The answer may lie deep in our minds in that area between what we “know” to be true and what actually is true for a given situation. For example, researchers Biernat, Manis, and Nelson gave undergraduates pictures of men and women standing next to an object (for scale) and asked them to judge the heights of those men and women. We know, in general, men have a taller height distribution than women. So the undergraduates found this to be true in the photos as well, even though the men and women were actually all around the same height. The undergraduates “knew” men were taller than women, so that’s what they saw.
“Imagine that we know men are better at science,” said Urry. “We might evaluate people differently if we knew men were better at science.”
This “knowledge” is unconscious, of course. As scientists, and for me as a journalist, objectivity is of the utmost importance.
“We are trained to be objective,” explains Urry. “If we are not objective, we are in some sense a failure in our profession. And I think this is why we are all so defensive about admitting to being biased.”
Defensive is right. A whole arsenal of ‘but …[fill in the blank]’ and ‘not me, because…’ came spilling out of my mind almost immediately. My test results made me very uncomfortable, and that strong association of men with science was not something I was aware of. I mean, I write a blog about WOMEN in science.
Bringing unconscious biases to the forefront of our awareness is one of Project Implicit’s goals. In an email to Dr. Mahzarin Banaji, a Professor of Social Ethics at Harvard University and one of three scientists founding Project Implicit, I asked why it was important to understand thoughts that are outside of our control. She replied:
If we knew that we had a hidden bodily defect such as a malfunctioning heart valve, would we want to know? I think so. Why? Because that which is hidden and untreated can be bad for us.
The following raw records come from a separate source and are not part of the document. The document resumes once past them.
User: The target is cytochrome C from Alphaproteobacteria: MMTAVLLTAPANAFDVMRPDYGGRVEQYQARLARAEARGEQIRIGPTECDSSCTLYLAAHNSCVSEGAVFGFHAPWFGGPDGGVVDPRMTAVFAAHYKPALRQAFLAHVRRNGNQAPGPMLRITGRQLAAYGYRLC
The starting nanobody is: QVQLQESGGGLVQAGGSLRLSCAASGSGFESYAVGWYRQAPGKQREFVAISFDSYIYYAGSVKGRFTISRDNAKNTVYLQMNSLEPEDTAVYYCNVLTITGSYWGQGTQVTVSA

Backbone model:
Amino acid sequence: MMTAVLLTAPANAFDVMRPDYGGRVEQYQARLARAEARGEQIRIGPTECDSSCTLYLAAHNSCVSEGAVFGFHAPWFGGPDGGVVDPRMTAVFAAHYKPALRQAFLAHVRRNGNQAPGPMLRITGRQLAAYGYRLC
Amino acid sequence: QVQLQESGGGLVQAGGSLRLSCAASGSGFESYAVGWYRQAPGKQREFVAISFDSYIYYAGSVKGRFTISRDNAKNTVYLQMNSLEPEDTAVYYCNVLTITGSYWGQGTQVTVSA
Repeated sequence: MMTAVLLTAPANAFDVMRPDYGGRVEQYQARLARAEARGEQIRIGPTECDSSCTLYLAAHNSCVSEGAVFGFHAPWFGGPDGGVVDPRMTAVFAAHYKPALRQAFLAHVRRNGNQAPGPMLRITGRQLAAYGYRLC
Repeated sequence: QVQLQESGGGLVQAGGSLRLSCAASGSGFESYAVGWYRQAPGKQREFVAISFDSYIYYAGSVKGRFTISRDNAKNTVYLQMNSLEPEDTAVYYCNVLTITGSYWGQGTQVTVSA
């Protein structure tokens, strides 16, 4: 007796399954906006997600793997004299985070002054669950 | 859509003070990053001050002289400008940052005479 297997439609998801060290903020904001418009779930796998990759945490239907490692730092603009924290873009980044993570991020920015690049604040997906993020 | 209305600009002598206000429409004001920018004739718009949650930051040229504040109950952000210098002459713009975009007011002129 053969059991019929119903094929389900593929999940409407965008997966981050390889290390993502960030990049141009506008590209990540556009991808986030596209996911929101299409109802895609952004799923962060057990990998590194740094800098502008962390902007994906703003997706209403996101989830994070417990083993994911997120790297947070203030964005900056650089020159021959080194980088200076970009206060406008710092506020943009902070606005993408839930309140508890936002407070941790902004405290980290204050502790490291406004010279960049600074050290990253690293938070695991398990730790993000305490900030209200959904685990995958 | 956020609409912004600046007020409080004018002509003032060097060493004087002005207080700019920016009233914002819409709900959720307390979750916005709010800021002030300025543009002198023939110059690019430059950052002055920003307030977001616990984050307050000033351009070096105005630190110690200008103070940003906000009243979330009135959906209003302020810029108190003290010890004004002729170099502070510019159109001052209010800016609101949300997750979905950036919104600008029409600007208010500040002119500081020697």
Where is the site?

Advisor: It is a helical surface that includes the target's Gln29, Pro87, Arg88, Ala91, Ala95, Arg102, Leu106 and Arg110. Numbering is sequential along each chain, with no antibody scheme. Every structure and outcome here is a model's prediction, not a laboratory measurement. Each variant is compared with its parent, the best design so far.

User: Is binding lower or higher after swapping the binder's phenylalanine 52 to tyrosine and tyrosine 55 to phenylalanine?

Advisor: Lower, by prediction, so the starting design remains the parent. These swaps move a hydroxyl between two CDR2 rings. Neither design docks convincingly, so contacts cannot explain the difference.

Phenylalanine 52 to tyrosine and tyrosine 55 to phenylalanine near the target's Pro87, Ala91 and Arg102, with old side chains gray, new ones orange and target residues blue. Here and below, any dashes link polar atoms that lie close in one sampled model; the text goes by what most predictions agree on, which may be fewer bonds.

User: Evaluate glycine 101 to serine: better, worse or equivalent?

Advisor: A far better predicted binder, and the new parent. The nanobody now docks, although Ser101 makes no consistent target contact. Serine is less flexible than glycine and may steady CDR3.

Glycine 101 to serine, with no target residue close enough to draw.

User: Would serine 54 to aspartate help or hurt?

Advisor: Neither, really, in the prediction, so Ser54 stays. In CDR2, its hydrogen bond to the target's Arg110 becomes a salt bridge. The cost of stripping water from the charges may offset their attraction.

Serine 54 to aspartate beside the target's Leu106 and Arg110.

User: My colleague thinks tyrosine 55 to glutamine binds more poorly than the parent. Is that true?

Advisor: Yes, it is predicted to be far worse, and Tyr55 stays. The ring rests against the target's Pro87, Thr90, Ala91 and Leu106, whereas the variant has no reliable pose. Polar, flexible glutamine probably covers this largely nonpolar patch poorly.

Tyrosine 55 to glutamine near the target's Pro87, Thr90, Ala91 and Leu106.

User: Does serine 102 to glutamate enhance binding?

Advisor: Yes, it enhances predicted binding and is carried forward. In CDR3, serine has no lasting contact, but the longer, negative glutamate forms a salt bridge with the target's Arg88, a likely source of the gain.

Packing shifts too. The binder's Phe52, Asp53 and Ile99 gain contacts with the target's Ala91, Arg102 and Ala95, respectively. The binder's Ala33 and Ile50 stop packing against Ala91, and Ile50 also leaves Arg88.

It seems to me that the same is true for our minds. And now, we have methods, rudimentary methods for teaching us that we carry around knowledge of which we are unaware, knowledge that can be harmful to ourselves and others if we stick our heads in the sand.
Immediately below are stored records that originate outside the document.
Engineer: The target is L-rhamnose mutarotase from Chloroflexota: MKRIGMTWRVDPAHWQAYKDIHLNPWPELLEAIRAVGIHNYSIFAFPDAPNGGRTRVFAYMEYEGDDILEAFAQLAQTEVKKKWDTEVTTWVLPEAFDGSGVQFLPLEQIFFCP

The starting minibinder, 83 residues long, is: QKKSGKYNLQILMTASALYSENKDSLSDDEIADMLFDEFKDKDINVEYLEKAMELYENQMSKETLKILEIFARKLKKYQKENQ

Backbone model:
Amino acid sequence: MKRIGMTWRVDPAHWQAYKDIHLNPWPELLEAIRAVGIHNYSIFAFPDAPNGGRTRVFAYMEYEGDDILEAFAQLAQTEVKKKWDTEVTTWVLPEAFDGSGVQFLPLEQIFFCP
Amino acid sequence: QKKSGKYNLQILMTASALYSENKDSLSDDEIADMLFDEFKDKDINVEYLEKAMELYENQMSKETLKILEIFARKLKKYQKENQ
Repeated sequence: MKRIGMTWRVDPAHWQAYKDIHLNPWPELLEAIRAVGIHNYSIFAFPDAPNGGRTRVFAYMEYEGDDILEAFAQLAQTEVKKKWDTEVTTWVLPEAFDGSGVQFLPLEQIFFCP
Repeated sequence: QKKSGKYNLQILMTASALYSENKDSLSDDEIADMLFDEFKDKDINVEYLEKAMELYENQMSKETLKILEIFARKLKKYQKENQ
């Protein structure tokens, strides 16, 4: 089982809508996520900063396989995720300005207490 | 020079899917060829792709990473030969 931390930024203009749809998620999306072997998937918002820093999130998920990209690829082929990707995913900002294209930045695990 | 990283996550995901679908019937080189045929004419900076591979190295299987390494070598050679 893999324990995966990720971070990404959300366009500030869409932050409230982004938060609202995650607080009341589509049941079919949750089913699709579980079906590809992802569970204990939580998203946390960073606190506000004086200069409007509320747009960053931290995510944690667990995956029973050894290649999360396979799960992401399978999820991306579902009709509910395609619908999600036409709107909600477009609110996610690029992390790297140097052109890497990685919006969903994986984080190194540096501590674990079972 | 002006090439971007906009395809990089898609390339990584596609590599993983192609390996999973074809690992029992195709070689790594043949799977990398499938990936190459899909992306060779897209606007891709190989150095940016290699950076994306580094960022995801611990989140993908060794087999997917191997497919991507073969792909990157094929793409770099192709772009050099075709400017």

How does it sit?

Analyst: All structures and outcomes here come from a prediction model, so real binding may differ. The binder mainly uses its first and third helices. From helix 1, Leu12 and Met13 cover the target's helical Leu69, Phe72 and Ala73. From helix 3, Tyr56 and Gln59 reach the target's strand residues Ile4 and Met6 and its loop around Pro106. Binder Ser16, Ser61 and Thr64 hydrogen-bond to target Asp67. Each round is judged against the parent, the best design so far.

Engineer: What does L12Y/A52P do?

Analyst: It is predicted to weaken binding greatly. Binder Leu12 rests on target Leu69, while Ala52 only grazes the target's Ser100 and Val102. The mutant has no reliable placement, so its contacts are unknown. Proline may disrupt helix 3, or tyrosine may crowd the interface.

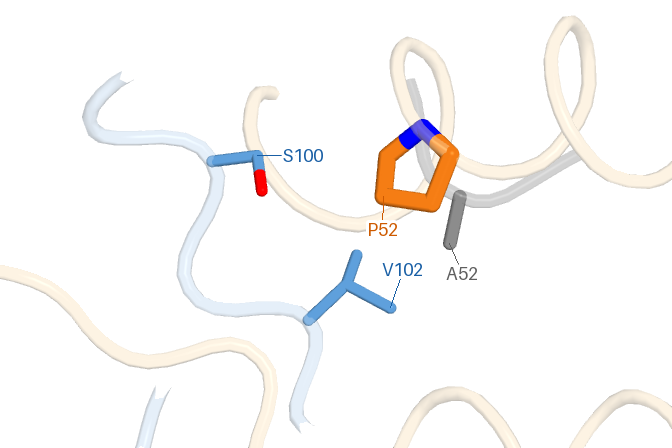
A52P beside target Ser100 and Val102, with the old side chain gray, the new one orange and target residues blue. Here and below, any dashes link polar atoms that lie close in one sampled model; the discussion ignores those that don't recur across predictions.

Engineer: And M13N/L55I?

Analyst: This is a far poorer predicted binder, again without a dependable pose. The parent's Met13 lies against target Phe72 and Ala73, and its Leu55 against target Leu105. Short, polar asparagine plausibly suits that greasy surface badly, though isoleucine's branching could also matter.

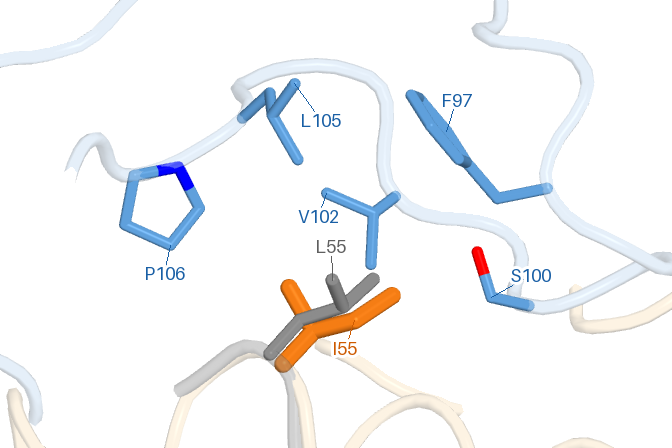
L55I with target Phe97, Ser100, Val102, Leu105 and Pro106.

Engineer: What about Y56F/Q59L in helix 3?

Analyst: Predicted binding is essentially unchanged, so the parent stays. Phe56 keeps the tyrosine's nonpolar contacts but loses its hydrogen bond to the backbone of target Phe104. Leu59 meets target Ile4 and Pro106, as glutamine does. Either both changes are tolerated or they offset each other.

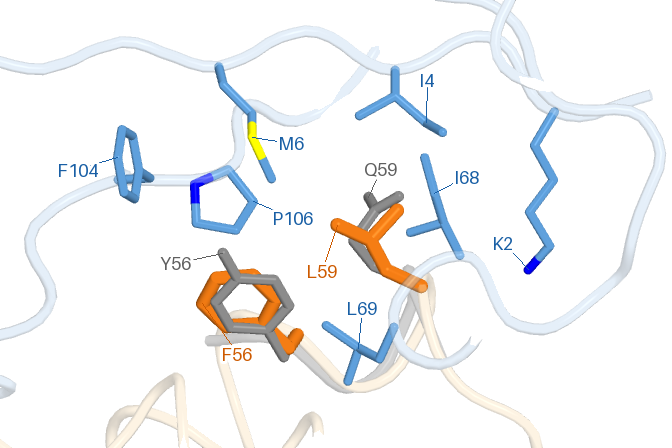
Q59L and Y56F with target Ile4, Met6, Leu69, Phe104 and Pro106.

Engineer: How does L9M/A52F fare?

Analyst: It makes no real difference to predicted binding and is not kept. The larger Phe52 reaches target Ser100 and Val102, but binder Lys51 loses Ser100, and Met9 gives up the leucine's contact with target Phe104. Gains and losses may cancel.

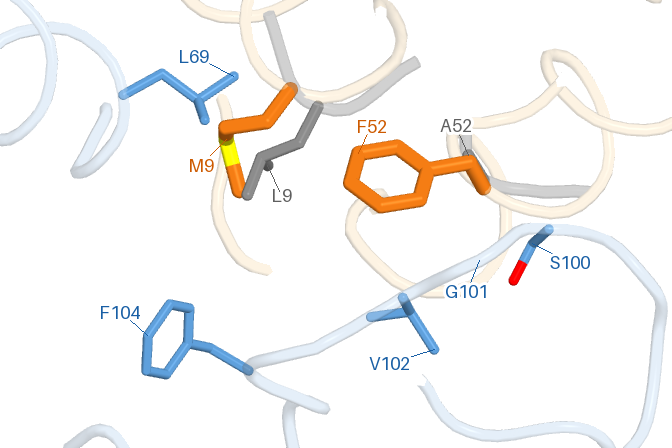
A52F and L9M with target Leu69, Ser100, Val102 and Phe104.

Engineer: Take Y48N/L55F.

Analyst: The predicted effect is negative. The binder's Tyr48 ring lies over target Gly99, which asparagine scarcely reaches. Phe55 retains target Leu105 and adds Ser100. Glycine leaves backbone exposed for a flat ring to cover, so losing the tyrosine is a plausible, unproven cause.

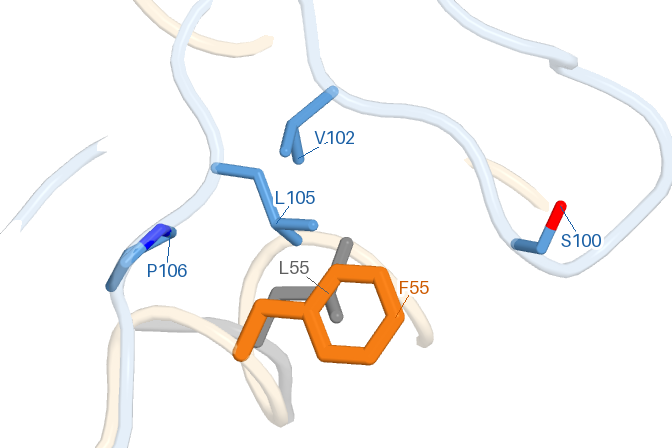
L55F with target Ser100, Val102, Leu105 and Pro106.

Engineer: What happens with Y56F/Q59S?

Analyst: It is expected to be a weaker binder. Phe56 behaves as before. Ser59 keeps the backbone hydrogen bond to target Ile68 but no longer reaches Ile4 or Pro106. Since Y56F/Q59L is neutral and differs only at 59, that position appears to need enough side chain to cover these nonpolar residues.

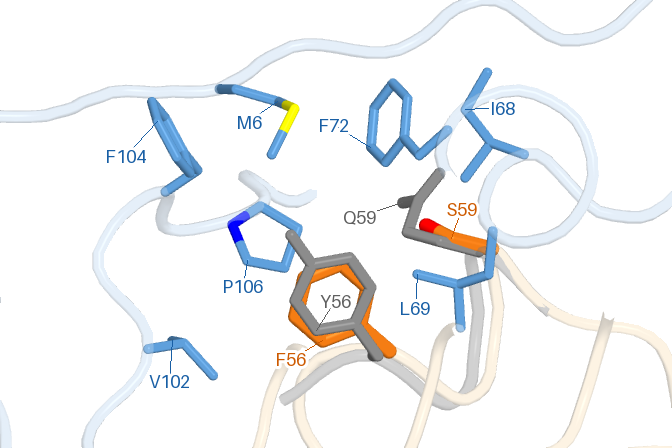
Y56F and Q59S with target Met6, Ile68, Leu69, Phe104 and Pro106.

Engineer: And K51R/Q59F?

I understand the desire to not want to know, but in so many ways, because of the revelations that present day technologies give us, we are the generation that must face many inconvenient truths. I see it as a matter of a new but simple courage that is being asked of us.
If I can bravely push those ‘but’ and ‘not me’ thoughts aside and be honest with myself, then I can accommodate for my biases. Only by acknowledging them and correcting for them can I take away their power.